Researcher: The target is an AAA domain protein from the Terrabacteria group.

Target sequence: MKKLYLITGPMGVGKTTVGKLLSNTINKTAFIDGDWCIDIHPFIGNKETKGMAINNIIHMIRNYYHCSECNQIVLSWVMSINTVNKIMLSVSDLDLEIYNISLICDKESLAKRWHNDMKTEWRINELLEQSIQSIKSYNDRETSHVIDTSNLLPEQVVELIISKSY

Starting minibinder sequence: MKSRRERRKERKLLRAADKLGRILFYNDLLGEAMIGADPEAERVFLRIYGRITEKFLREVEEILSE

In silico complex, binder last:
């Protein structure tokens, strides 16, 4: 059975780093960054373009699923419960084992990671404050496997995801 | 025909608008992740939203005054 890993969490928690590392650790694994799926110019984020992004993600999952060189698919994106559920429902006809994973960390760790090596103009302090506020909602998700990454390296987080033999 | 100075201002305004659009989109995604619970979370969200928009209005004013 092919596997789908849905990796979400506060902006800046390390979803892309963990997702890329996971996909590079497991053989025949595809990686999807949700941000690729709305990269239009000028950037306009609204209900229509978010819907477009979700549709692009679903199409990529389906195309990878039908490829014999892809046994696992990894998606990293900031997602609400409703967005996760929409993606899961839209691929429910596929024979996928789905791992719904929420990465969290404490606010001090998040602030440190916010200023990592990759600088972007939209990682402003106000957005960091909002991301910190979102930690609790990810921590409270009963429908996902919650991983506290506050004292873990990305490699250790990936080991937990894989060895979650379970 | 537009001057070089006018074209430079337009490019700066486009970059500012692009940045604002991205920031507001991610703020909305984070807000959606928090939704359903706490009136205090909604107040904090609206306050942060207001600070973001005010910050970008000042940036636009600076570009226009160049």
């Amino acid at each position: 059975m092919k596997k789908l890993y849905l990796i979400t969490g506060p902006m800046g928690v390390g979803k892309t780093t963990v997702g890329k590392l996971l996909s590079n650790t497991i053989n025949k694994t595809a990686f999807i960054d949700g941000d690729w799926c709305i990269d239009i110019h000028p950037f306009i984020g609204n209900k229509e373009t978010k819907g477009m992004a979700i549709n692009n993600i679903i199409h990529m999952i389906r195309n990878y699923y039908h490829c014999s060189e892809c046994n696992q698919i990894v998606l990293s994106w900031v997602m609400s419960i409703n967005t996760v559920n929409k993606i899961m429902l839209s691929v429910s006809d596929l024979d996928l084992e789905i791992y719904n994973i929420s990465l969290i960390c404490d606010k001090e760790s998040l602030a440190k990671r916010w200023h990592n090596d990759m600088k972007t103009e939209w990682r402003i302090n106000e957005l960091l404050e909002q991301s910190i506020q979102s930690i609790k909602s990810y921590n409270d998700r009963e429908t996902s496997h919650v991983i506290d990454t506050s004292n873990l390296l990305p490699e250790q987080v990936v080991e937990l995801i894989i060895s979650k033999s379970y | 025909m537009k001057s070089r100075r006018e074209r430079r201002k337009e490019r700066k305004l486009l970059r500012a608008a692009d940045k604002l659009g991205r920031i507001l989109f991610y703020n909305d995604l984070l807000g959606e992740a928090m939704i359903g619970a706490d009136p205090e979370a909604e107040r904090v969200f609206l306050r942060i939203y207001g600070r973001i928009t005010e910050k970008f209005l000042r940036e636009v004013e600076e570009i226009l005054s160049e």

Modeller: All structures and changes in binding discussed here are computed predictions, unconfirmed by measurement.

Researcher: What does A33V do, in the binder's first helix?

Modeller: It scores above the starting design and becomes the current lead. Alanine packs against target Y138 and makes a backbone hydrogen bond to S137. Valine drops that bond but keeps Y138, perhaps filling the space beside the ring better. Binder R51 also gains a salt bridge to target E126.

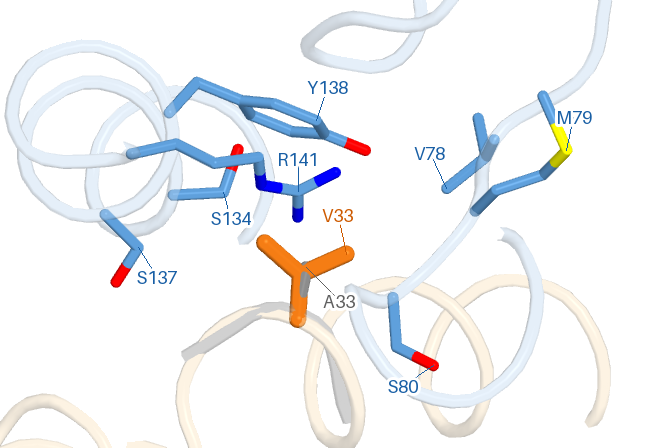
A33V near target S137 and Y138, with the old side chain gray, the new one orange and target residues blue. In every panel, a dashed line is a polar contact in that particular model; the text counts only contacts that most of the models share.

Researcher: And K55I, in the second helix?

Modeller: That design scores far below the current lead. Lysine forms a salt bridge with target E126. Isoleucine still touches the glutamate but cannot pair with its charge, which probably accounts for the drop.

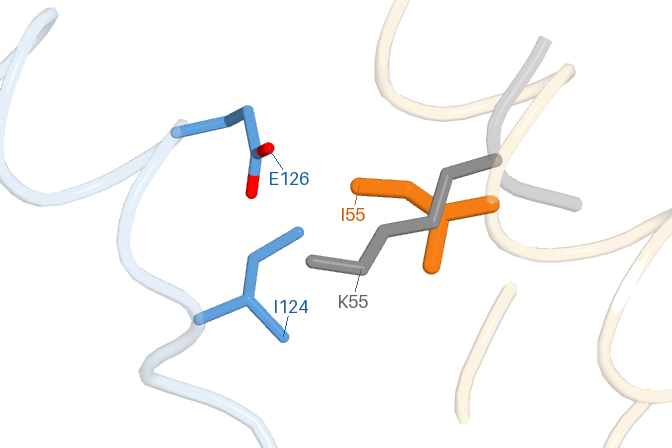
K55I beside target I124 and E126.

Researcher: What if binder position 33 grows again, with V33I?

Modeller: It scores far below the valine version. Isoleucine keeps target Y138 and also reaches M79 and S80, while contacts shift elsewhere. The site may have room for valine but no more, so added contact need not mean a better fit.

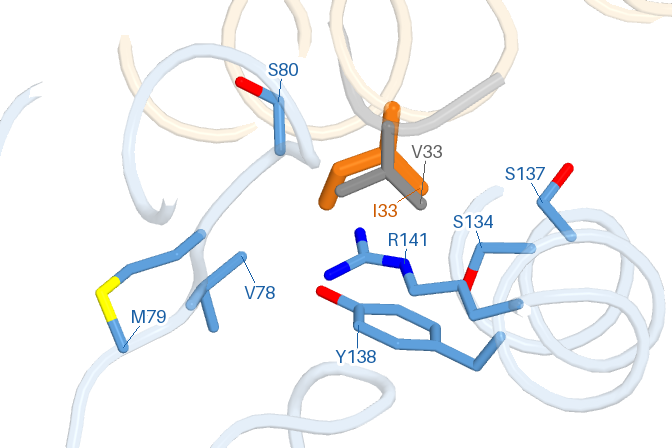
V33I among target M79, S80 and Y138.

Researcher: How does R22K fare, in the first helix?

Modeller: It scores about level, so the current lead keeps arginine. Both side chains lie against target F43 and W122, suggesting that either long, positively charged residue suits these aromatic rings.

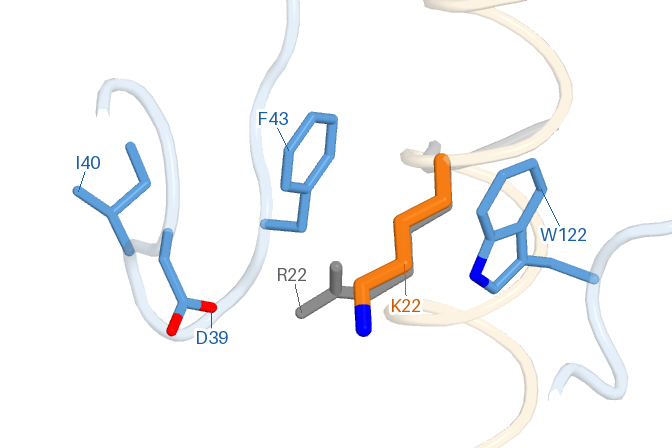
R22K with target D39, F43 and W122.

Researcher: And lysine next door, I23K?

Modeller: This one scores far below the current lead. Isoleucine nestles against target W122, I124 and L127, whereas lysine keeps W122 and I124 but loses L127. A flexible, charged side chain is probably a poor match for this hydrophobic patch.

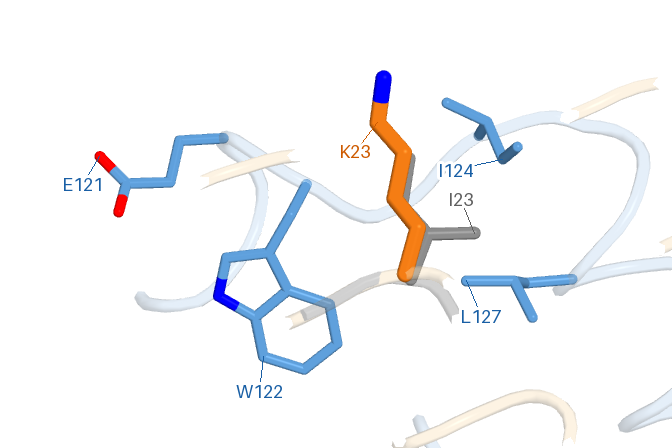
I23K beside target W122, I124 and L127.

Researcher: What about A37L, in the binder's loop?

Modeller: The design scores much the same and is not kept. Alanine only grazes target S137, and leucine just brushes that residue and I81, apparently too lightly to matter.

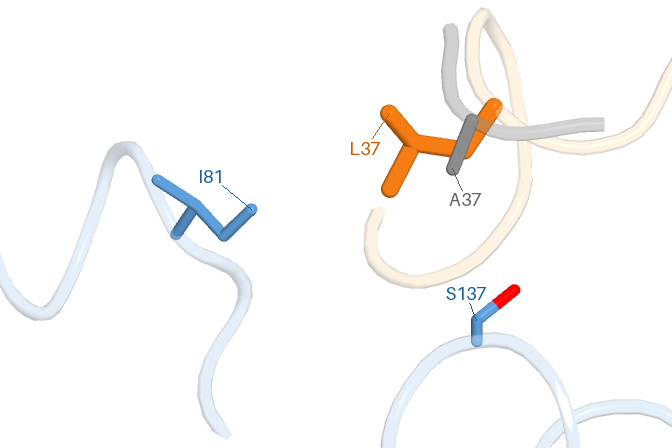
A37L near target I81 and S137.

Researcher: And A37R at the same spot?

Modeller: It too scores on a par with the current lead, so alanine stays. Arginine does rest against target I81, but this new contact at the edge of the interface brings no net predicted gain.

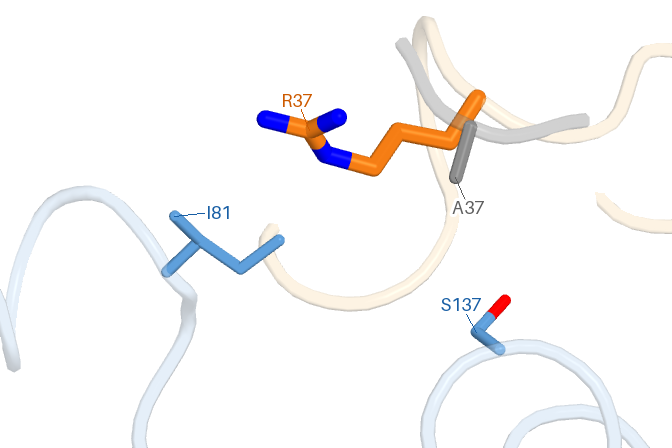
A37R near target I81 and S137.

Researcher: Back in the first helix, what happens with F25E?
****************
### What to do
Lines above with the string "design" need to be found and copied.

### Exercise response
Modeller: It scores above the starting design and becomes the current lead. Alanine packs against target Y138 and makes a backbone hydrogen bond to S137. Valine drops that bond but keeps Y138, perhaps filling the space beside the ring better. Binder R51 also gains a salt bridge to target E126.
Modeller: That design scores far below the current lead. Lysine forms a salt bridge with target E126. Isoleucine still touches the glutamate but cannot pair with its charge, which probably accounts for the drop.
Modeller: The design scores much the same and is not kept. Alanine only grazes target S137, and leucine just brushes that residue and I81, apparently too lightly to matter.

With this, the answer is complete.